Сейчас тот чел уже не работал. Видимо, сам не прошел какую-нибудь проверку на ту вшивость.
– Гриб где? – Настя мелкими глотками пила горячий, крепкий кофе. – Хлопочет?
– Так точно, капитан. Сейчас покурю, и поедем.
– Так кто преставился?
– Девица какая-то с балкона шагнула. На глазах у соседей. Никакого подвоха. Никто не толкал. Не выбрасывал. Дома вроде была одна. Соседка по телефону успела сообщить, что в последний год супруги часто ссорились.
– Замужем, значит.
– Вроде да.
– Мужу сообщили?
– Участковый хлопочет.
Это слово было любимым у Смотрова. Он хлопотал на месте происшествия, хлопотал дома, хлопотал на совещаниях.
– А мы тогда зачем, если она сама?
– Положено, капитан. Чего ты начинаешь? – с явной тоской глянул на нее Смотров.
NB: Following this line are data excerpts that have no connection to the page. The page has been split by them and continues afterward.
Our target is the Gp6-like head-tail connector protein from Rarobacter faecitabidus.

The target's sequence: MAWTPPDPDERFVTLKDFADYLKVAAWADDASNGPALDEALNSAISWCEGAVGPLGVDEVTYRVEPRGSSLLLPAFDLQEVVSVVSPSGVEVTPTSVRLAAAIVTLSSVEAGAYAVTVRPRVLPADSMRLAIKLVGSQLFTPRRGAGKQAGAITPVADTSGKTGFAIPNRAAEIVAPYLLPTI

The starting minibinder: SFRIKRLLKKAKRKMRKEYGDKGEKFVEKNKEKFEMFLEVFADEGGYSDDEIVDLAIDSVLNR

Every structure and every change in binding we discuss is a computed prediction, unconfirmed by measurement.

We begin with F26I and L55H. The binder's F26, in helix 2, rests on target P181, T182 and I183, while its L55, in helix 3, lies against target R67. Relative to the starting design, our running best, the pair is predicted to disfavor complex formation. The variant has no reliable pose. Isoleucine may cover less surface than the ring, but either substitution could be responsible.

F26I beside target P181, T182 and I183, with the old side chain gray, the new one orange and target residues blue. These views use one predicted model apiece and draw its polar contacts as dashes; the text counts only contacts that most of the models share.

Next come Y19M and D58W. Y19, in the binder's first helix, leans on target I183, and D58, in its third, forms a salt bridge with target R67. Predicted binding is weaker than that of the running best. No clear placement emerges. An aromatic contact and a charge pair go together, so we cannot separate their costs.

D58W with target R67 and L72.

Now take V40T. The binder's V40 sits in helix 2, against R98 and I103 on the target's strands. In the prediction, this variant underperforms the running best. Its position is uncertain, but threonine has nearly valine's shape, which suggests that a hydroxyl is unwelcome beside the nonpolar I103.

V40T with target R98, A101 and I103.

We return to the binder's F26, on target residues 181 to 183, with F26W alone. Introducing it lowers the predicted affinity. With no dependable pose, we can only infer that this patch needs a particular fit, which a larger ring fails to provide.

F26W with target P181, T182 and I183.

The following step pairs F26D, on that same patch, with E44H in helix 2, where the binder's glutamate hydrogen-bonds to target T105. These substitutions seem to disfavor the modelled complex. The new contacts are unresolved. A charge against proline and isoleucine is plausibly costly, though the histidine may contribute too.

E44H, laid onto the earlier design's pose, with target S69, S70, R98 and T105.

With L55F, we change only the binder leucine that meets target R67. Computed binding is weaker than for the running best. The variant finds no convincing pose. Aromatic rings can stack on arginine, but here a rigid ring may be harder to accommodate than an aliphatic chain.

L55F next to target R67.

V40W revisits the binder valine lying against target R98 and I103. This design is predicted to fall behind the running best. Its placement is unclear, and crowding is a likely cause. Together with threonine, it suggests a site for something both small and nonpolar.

Ясно, утро дома не задалось. Либо собаку ему самому пришлось выгуливать. Либо у кого-то из детей обувь порвалась, либо жена приболела. Иногда Настя майору сочувствовала. Иногда он ее бесил. И все его проблемы она считала надуманными.
Знал бы Смотров, как они порой с Долдоном выживали на ее и его крохотные пенсии! Как дед изворачивался, ухитряясь ее достойно кормить и как-то одевать, Настя не представляла до сих пор. У нее сейчас и зарплата была приличной. И хата съемная почти задаром, а копить не выходило. И машину пришлось брать в кредит. К слову, погасила она его месяц назад. И считала себя абсолютно счастливым человеком.
– Поехали на адрес. – Смотров затушил окурок в банке с водой, ту поставил под оцинкованным подоконником. – Может, там и правда ничего такого. Отпишемся, и все. Пусть потом думают, возбуждаться им или нет. Хорошо еще, что рядом. Десять минут пути.
– А где это? – спохватилась она, хватая кобуру с пистолетом из сейфа.
Смотров назвал адрес уже на выходе из кабинета. Настя даже приотстала, сообразив, что это та самая улица, на которой живет ее подруга Саша Воронова. И даже номер дома рядом. Только у Саши четная сторона, а место происшествия на нечетной.
Может, Сашка дома? Навестить бы ее под видом поквартирного обхода. В последний раз они как-то не очень хорошо расстались. Саша все своего Гришу расхваливала. А Настя отпускала всякие замечания. Ненужные! Только потом сообразила, что надо было вовремя прикусить язык. Третья их подруга – Томочка Гарцева – помалкивала, время от времени округляя глаза или подергивая плечами. Что тоже, по сути, было выражением эмоций. Но бессловесным и не замеченным Сашей.
А Насте все время больше всех надо.
Валера Грибов уже сидел в дежурной машине, придерживая для Насти место рядом с собой.